The fact that Needham’s shed is completely self-service and adheres exclusively to the honor system says a lot about Shelter Island, the people who live there and the visitors who flock to it during the Summer.
This isn’t a cooler full of oysters or a stack of precut firewood with a cash box sitting next to it. It’s a fully functioning business with hundreds of items that trusts its customers – locals and tourists alike – to do the right thing.
The Lettuce Lady, as a business, got its start during COVID. Needham had recently moved back to Shelter Island from San Luis Obispo. During lockdown, as a way to help the community, she began delivering food, mostly to nurses and other frontline workers.

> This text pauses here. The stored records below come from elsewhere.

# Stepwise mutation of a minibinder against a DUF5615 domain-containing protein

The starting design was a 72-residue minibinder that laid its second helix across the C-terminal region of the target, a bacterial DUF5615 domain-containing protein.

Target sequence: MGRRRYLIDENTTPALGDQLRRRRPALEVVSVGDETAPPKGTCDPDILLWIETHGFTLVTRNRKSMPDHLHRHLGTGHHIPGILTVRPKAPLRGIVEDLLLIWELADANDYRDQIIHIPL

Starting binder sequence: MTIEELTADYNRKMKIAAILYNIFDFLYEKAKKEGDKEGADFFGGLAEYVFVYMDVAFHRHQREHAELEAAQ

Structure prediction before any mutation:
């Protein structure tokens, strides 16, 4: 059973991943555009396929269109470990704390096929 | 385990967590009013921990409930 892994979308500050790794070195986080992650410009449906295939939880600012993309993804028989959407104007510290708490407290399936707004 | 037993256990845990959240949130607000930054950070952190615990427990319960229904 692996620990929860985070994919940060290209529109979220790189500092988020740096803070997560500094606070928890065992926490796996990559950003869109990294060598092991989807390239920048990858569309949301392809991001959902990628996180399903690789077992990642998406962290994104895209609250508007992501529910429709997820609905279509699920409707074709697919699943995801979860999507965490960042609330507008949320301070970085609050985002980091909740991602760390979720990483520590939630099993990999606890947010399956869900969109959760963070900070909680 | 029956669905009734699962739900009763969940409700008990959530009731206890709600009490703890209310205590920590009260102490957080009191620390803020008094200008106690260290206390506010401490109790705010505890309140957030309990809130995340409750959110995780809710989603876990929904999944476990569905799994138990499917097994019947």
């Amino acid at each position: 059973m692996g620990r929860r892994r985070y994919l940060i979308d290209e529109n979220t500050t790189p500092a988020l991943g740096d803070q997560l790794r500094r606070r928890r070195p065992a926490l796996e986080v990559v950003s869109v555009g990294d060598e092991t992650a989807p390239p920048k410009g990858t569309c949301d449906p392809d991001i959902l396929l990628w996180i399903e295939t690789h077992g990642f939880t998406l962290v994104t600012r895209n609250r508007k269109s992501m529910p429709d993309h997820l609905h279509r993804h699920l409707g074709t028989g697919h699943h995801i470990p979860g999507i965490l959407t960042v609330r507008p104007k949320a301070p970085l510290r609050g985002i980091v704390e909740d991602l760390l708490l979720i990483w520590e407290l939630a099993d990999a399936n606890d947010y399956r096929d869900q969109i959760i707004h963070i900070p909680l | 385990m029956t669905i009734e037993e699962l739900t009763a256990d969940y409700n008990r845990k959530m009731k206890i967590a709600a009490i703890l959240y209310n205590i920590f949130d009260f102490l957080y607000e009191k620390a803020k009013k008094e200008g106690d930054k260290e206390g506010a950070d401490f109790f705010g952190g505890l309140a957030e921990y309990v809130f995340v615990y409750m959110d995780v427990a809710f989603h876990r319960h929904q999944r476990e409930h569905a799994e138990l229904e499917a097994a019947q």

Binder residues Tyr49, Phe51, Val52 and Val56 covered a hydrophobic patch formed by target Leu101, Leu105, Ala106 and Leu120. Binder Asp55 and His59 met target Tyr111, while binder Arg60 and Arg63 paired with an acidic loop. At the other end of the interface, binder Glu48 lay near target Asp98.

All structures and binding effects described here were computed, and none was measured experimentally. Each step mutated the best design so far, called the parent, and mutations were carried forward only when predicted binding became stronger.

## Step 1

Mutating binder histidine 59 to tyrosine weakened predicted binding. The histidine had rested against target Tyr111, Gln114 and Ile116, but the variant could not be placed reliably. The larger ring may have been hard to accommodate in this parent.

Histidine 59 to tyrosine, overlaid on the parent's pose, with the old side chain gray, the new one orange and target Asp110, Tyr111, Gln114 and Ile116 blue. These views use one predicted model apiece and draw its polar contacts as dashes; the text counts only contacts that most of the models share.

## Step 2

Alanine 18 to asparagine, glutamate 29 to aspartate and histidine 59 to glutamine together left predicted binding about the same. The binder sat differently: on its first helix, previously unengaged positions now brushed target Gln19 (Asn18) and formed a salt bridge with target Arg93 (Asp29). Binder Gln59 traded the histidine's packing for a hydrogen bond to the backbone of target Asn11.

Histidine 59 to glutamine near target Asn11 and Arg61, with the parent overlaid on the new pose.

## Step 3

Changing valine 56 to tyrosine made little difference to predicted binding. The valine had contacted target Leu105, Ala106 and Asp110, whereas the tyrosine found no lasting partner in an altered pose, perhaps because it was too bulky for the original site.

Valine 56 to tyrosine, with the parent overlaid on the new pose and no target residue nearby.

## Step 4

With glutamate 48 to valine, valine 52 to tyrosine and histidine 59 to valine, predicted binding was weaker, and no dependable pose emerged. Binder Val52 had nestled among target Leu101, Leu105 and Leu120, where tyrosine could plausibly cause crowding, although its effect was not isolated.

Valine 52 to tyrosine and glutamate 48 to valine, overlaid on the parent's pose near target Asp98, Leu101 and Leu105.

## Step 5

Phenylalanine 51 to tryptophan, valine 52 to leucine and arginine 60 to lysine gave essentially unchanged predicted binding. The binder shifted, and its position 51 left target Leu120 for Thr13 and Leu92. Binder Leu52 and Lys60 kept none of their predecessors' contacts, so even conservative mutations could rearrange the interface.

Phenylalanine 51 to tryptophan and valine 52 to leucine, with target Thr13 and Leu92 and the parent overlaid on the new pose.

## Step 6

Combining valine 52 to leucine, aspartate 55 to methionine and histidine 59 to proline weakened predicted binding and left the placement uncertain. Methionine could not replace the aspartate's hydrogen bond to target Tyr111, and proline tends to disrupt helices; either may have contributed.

She realized that she was onto something when she started getting requests for deliveries from people she didn’t know. Soon, she was hand-delivering salads and other goodies to a relatively small but expanding list of regulars, including a handful of local Shelter Island businesses. Eventually, she started accepting catering jobs as well.
Last year, Needham decided that a full-time job with benefits made sense at this stage of her life. She’s currently managing the nutrition program at the Shelter Island Senior Center. When Needham began working full-time outside of her home, she shut down her food delivery business. But she soon replaced it with The Lettuce Lady shed, which she opened in June of 2024.
Needham is currently working full-time, raising two young children and running a separate business – a side hustle that now includes merchandise and ceramic art in addition to its core food service business.
So, does she have any help?
“No – and I don’t want any help because I’m too much of a control freak,” she says. “My personality is to pour myself into something if I’m enjoying it… all of this is me.”